TASK GOAL
Where does the string "Repeated" occur in the records? Copy each line that holds it.

STORED DATA

····················

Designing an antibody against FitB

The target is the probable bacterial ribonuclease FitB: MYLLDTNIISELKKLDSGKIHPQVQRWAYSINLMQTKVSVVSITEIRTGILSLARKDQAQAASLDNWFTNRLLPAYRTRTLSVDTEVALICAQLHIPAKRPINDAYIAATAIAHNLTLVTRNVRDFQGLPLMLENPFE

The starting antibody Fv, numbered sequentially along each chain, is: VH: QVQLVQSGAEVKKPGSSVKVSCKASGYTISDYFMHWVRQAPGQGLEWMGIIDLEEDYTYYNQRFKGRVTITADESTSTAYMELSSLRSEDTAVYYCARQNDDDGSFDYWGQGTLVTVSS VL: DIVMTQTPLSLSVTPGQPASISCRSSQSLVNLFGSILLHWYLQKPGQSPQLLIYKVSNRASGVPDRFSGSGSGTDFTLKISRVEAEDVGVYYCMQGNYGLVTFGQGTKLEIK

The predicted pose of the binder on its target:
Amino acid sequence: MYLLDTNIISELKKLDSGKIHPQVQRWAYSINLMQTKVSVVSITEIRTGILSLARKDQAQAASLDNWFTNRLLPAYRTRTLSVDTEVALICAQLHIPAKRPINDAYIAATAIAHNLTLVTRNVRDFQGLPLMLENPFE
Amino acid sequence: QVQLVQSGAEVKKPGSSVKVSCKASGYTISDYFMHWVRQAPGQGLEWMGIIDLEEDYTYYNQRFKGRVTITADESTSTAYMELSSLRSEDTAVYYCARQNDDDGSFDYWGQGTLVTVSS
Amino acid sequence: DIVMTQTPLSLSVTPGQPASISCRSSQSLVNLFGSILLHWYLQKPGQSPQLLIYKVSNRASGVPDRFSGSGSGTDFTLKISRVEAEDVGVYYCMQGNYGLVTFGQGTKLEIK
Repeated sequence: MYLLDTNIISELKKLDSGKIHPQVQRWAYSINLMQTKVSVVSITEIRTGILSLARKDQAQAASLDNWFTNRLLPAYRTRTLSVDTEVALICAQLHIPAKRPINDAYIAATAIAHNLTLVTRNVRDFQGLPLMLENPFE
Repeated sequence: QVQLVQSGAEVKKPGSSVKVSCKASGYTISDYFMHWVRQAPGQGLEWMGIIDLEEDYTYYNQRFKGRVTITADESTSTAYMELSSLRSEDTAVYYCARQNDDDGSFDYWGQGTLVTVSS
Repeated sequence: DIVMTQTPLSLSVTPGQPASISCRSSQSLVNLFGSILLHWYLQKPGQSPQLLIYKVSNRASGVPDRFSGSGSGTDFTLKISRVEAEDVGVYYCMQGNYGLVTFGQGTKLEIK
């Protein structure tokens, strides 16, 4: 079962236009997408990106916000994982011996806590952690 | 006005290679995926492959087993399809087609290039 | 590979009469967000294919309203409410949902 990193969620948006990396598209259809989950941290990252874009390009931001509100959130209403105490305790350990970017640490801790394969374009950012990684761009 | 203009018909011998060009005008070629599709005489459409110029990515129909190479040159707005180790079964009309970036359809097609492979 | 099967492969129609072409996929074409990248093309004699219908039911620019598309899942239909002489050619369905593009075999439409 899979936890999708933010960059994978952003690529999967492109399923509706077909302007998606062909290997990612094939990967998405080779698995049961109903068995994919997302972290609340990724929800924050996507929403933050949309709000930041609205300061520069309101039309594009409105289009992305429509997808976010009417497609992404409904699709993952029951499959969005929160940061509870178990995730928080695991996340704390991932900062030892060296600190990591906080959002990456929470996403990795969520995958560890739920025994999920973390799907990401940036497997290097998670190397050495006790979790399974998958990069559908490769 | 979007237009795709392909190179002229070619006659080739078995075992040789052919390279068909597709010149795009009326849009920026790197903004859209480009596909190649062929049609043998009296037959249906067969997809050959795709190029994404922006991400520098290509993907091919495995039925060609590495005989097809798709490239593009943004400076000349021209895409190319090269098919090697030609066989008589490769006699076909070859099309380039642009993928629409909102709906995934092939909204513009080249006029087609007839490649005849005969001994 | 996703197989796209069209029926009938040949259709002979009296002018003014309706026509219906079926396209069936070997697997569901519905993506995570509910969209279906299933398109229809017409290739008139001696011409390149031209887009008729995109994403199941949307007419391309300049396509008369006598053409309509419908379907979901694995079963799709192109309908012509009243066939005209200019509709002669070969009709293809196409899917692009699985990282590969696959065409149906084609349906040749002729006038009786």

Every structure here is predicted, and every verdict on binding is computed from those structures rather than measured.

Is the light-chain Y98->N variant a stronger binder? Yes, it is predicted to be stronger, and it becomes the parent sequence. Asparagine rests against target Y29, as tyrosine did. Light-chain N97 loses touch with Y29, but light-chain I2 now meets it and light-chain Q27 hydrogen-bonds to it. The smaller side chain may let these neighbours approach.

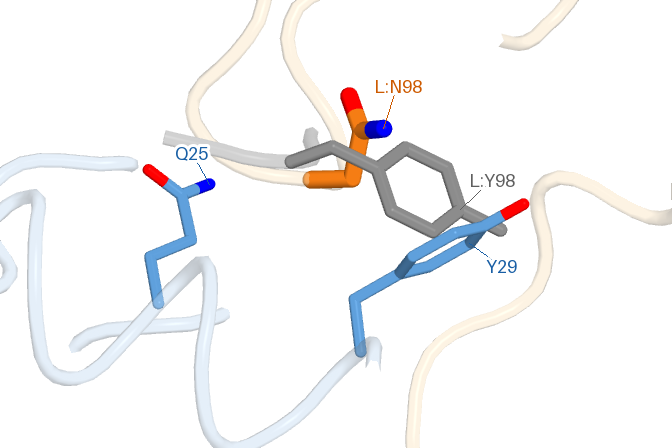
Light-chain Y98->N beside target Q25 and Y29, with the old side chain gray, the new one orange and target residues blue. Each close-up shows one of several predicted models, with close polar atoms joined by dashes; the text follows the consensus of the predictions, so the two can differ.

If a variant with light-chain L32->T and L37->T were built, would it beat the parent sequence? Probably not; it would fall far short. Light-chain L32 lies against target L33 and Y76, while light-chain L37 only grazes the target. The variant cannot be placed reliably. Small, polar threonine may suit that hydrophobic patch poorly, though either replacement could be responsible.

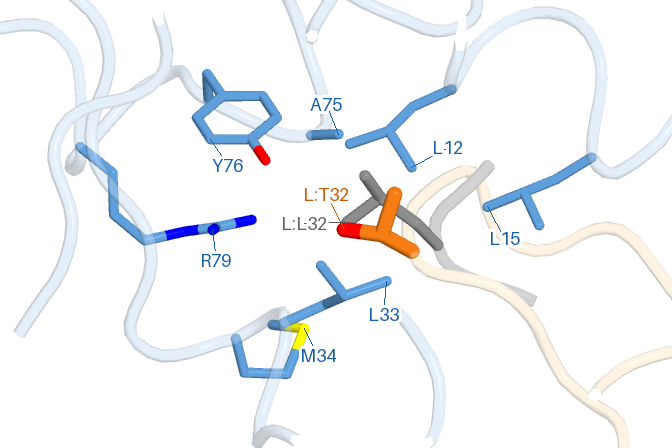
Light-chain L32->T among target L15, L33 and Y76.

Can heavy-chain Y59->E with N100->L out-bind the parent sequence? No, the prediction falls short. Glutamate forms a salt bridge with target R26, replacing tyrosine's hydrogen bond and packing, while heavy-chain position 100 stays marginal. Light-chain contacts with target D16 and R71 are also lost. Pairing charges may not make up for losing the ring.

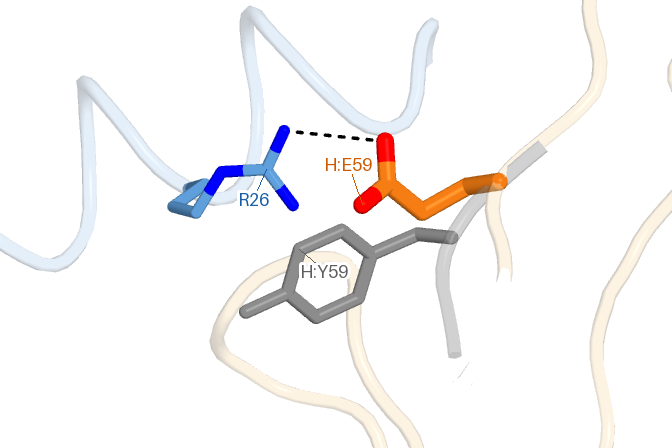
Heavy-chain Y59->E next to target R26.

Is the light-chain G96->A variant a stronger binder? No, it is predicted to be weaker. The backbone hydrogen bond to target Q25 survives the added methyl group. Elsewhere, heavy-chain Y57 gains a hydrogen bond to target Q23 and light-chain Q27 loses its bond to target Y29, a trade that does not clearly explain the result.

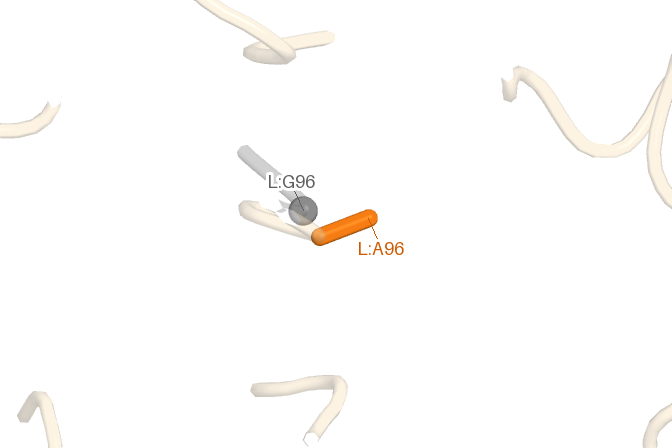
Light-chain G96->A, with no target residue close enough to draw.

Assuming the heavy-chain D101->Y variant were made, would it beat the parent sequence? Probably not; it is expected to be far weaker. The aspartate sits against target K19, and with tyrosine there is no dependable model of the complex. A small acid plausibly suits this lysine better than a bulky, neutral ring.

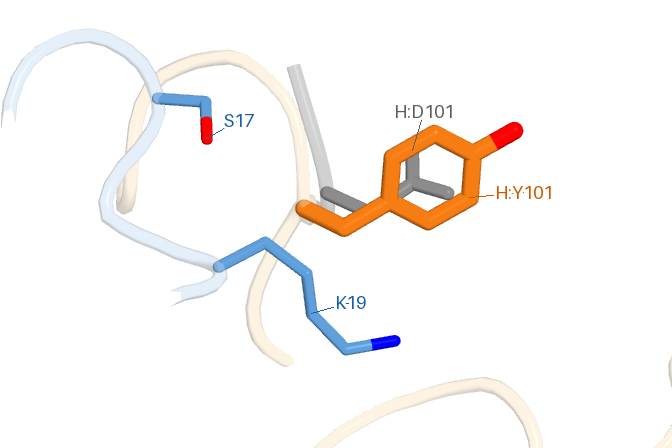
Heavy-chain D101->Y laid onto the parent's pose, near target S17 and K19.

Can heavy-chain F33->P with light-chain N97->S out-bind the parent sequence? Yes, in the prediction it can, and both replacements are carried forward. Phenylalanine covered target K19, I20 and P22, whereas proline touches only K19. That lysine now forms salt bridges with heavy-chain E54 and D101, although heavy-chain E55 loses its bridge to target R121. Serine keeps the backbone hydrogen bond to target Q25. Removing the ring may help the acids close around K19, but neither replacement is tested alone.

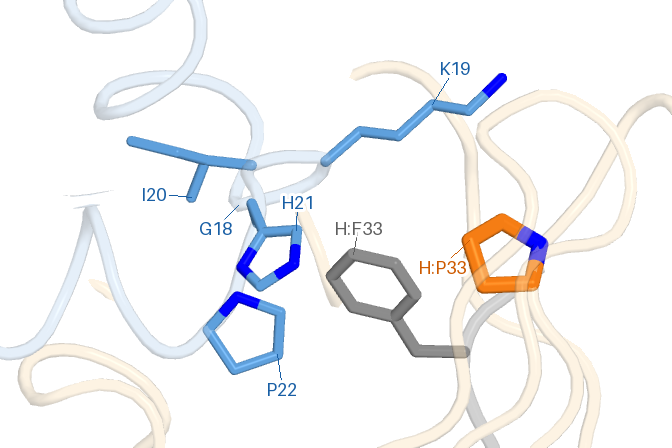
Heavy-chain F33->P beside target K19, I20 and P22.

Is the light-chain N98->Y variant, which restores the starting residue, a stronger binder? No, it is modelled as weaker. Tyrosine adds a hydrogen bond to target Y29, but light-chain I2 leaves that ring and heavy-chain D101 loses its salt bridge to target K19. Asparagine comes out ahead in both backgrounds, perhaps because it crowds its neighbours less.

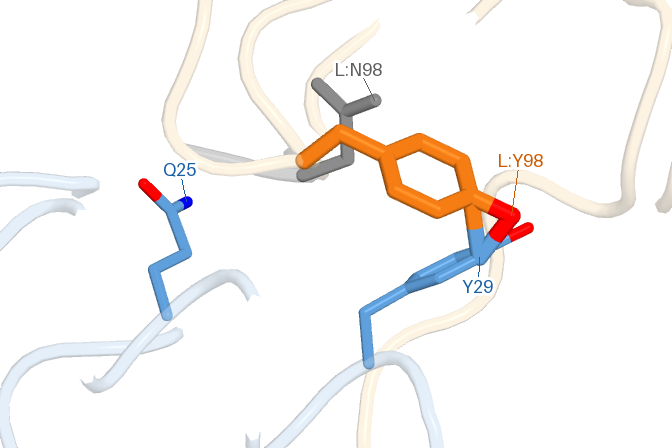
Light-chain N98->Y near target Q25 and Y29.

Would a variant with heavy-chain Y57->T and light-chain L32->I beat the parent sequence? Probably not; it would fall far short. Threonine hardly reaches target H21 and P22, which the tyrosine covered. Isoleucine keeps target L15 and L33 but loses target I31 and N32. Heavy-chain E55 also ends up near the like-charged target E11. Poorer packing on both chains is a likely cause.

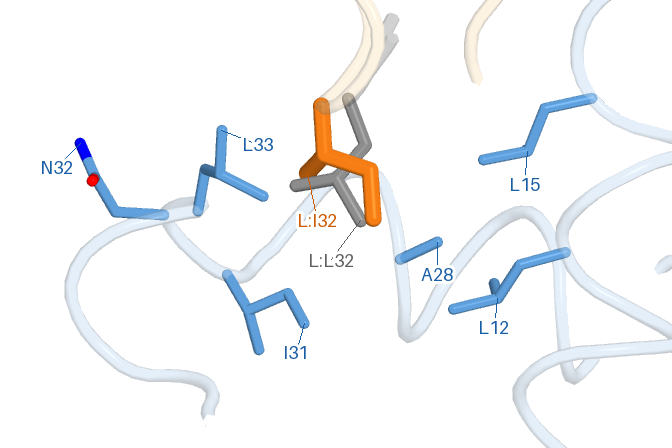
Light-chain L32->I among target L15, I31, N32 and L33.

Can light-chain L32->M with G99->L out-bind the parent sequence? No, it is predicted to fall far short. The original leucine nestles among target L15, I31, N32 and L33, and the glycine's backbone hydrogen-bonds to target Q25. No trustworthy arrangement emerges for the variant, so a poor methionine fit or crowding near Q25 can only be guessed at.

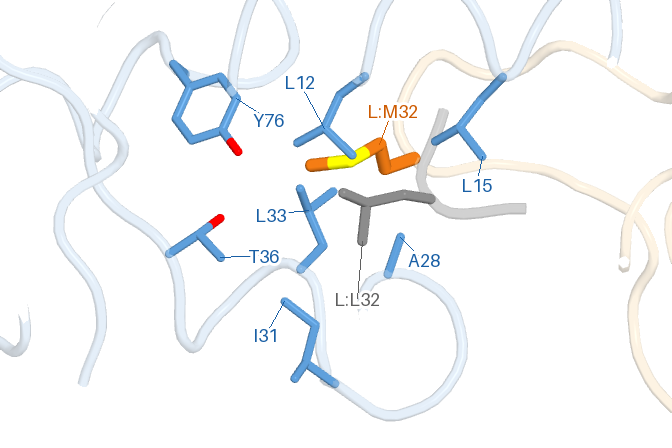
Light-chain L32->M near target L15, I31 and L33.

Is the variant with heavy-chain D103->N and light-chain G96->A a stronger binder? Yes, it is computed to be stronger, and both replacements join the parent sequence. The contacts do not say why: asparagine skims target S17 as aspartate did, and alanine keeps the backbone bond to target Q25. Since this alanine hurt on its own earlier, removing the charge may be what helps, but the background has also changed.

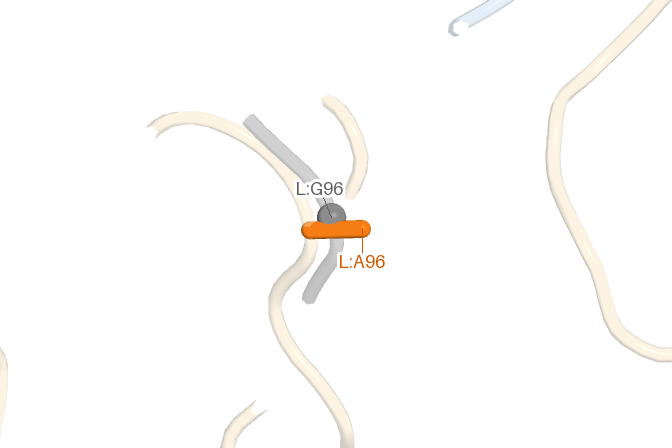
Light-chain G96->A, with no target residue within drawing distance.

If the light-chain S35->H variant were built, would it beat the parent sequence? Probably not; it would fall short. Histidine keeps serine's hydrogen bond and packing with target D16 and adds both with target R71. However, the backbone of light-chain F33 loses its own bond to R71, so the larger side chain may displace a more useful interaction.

····················

TASK OUTPUT
Repeated sequence: MYLLDTNIISELKKLDSGKIHPQVQRWAYSINLMQTKVSVVSITEIRTGILSLARKDQAQAASLDNWFTNRLLPAYRTRTLSVDTEVALICAQLHIPAKRPINDAYIAATAIAHNLTLVTRNVRDFQGLPLMLENPFE
Repeated sequence: QVQLVQSGAEVKKPGSSVKVSCKASGYTISDYFMHWVRQAPGQGLEWMGIIDLEEDYTYYNQRFKGRVTITADESTSTAYMELSSLRSEDTAVYYCARQNDDDGSFDYWGQGTLVTVSS
Repeated sequence: DIVMTQTPLSLSVTPGQPASISCRSSQSLVNLFGSILLHWYLQKPGQSPQLLIYKVSNRASGVPDRFSGSGSGTDFTLKISRVEAEDVGVYYCMQGNYGLVTFGQGTKLEIK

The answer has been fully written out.